Cancers can be prevented by avoiding things that cause them. Take tobacco as an example. Never using tobacco products, or stopping their use, has proven cancer-preventing effects. While fewer people smoke today than in years past, thanks to policy changes and education campaigns, approximately 1 in 14 adults and 1 in 8 high school students still use tobacco products. Avoiding weight gain by eating a healthy diet and exercising helps reduce cancer risk partly because obesity and type 2 diabetes (which is linked to weight) contribute to the development of several cancers.
Screening tests have been proven to reduce the number of cases and deaths for certain cancers.

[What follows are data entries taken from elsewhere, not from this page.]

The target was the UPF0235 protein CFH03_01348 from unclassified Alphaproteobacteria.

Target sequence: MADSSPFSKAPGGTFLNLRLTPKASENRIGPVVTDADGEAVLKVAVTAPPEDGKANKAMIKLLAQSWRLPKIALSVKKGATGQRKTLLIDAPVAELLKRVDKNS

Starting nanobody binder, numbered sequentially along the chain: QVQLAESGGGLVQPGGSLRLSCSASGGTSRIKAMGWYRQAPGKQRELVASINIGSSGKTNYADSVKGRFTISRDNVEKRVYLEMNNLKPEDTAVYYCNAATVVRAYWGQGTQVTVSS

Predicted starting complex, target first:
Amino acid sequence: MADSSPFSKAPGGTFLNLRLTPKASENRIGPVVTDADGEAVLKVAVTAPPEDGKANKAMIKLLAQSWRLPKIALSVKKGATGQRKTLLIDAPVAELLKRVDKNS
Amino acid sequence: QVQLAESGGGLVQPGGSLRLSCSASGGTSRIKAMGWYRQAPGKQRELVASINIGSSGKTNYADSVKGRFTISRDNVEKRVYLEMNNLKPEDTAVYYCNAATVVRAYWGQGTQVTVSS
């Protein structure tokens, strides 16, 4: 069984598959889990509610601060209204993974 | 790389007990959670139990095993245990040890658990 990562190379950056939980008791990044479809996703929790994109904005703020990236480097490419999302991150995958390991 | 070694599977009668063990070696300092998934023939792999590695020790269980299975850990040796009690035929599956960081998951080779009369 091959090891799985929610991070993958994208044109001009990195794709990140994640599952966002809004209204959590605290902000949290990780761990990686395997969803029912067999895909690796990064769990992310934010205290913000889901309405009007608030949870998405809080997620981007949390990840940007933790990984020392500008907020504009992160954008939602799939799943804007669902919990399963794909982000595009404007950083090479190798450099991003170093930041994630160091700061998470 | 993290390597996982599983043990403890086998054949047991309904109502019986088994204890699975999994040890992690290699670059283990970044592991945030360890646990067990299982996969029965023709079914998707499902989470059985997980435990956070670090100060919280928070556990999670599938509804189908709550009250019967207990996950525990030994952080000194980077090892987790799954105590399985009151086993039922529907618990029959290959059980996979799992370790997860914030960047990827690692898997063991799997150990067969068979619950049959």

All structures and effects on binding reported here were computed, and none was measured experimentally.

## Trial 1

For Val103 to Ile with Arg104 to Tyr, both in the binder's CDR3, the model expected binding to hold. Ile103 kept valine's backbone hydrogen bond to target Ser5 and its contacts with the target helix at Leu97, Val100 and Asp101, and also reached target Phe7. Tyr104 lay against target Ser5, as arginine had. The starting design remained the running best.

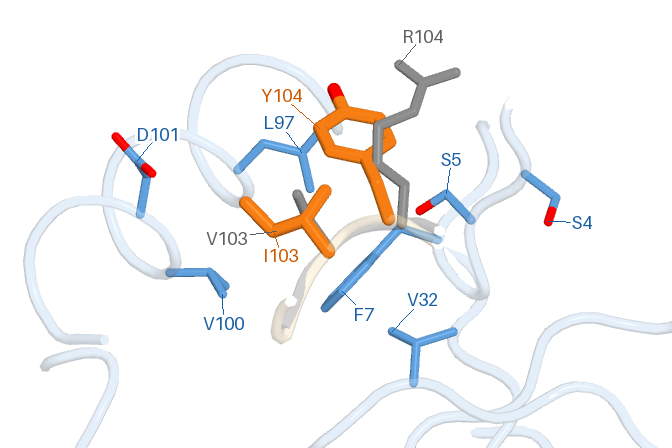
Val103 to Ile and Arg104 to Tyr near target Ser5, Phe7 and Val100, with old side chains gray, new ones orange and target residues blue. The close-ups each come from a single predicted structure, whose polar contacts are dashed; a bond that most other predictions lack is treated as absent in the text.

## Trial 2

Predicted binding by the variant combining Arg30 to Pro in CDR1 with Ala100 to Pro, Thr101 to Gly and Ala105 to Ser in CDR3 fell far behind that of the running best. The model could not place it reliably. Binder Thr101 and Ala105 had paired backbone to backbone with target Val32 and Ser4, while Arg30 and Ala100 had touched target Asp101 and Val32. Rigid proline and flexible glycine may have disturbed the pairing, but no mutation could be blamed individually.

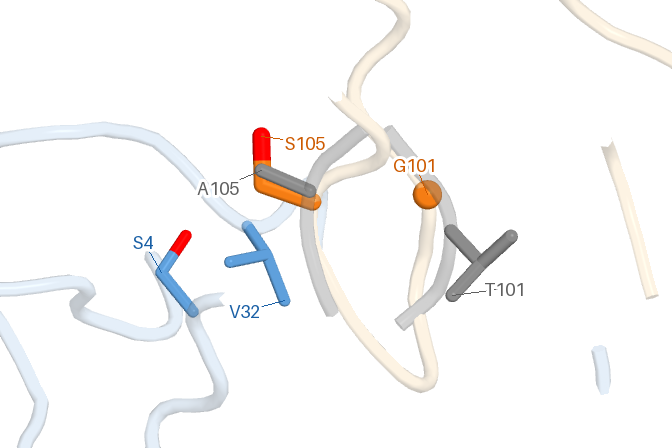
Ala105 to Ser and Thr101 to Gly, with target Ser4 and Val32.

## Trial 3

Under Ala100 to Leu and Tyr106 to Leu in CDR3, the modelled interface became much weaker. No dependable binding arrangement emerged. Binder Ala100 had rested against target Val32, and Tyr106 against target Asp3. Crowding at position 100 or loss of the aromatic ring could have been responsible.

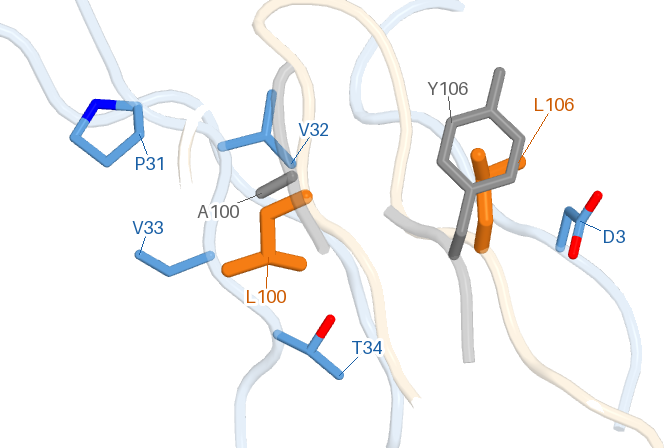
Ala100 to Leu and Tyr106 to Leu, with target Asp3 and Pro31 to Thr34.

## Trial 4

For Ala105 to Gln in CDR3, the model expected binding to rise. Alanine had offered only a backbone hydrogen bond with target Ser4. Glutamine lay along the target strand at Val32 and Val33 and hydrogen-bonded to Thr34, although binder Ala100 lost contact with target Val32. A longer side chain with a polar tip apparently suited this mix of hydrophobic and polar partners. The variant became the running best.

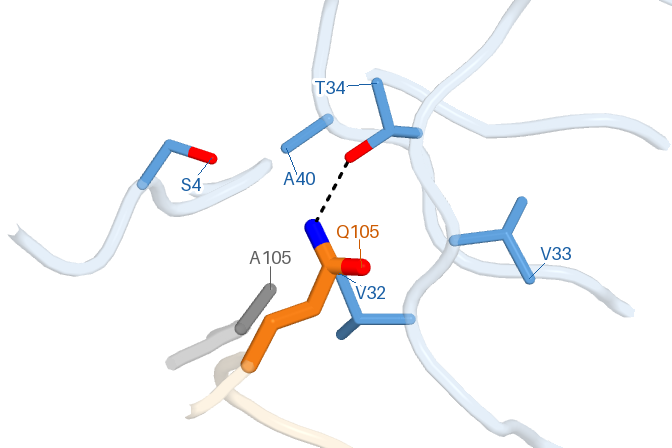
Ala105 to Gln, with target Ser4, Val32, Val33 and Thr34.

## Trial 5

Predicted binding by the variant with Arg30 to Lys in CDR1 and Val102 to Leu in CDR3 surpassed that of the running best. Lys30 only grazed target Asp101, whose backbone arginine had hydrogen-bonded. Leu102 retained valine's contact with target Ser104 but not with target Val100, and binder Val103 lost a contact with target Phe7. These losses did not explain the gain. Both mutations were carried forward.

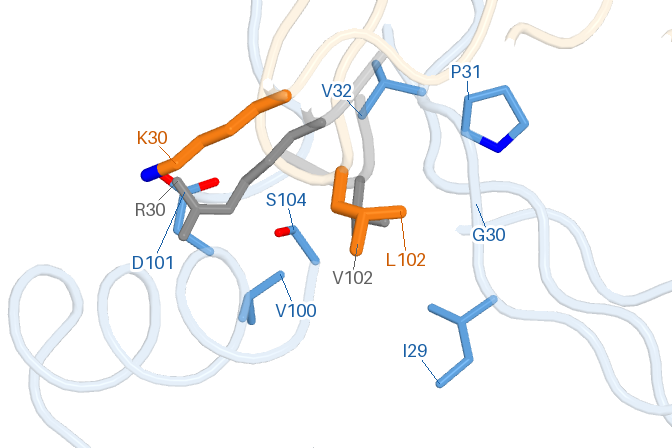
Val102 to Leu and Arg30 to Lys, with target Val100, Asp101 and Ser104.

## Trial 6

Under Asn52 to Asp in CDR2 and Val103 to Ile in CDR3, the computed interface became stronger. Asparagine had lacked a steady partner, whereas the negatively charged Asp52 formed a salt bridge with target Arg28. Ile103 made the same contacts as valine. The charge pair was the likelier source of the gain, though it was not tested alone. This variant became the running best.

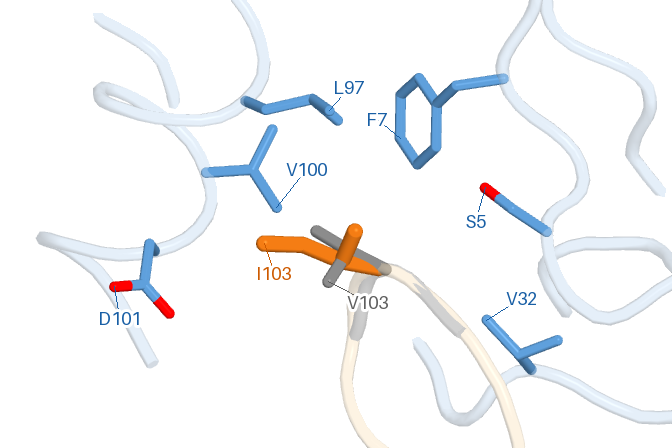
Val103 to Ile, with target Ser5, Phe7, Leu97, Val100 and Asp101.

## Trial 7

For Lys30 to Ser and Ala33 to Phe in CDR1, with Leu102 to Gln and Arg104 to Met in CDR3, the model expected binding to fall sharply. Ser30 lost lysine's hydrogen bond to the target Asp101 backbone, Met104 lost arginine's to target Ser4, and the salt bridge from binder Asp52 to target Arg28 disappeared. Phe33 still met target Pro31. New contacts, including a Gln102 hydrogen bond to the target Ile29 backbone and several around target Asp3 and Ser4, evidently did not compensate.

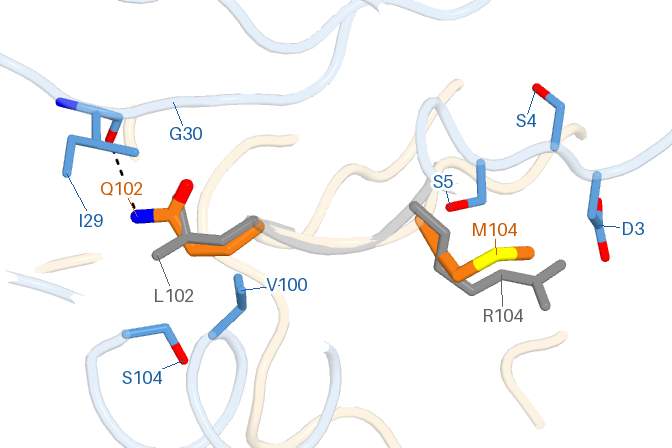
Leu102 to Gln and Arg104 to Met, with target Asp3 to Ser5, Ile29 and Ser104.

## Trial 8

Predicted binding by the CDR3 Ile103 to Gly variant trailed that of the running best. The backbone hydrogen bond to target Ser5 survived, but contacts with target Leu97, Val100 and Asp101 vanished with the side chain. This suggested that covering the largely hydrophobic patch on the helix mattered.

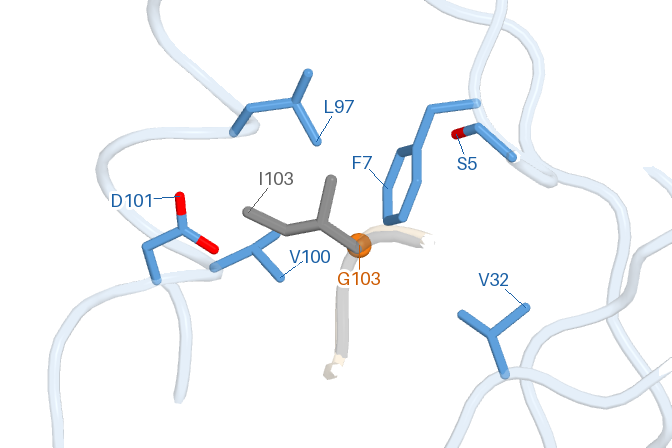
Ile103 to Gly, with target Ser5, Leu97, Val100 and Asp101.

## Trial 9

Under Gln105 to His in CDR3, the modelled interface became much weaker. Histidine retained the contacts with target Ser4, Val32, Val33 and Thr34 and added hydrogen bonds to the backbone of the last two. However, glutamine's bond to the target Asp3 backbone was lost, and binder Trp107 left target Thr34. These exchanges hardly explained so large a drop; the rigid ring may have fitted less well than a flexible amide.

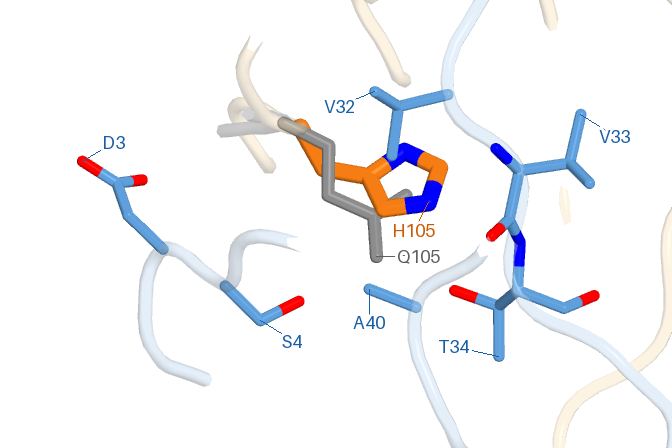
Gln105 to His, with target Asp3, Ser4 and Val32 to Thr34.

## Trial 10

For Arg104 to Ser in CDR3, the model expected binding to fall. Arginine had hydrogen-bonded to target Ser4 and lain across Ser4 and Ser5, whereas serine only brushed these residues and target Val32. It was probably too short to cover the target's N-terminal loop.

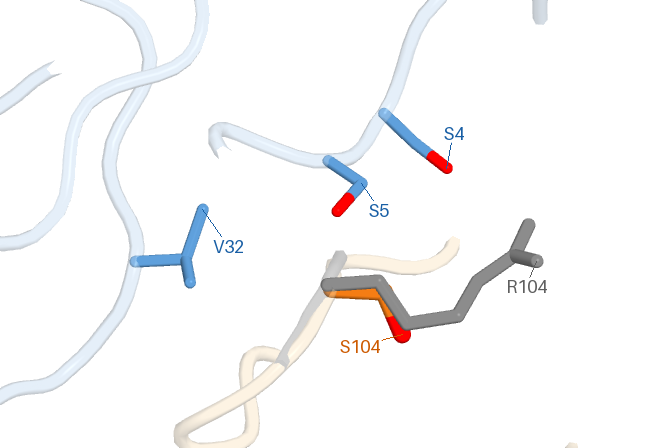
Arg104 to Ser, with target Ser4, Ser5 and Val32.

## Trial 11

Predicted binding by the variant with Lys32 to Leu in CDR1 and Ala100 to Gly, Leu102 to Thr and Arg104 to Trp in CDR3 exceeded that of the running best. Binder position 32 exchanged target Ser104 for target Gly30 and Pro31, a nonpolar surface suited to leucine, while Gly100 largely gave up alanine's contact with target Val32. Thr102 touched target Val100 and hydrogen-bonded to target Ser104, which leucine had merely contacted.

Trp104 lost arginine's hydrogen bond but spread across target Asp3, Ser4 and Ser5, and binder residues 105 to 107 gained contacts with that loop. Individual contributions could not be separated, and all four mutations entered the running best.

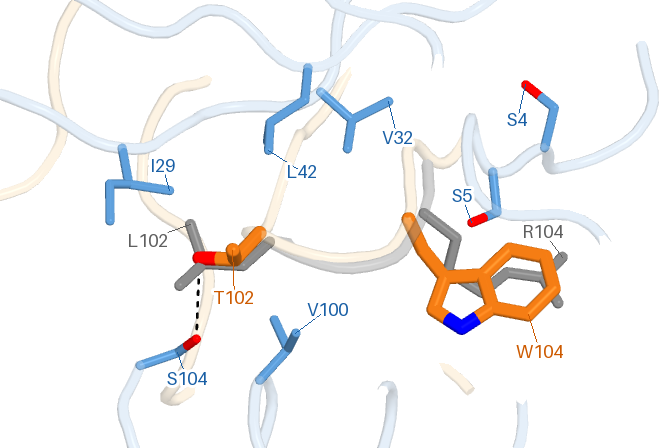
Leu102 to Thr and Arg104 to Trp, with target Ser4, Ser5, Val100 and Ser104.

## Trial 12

These include screening for colorectal cancer, for lung cancer among those who are or have been heavy smokers, and for breast and cervical cancer among women.
More than half of cervical cancers diagnosed in the U.S. occur in women who have not been tested for the disease, or tested only sporadically for it, and this type of cancer is found at later stages than in women who are routinely screened for it. Almost one-third of adults are not up to date on their colorectal cancer screening. Less than 10% of those eligible for lung cancer screening follow through with it. And while there is effective testing and treatment of hepatitis C, a major cause of liver cancer in the U.S., approximately half of those who have the virus that causes the disease do not know they have been infected with it.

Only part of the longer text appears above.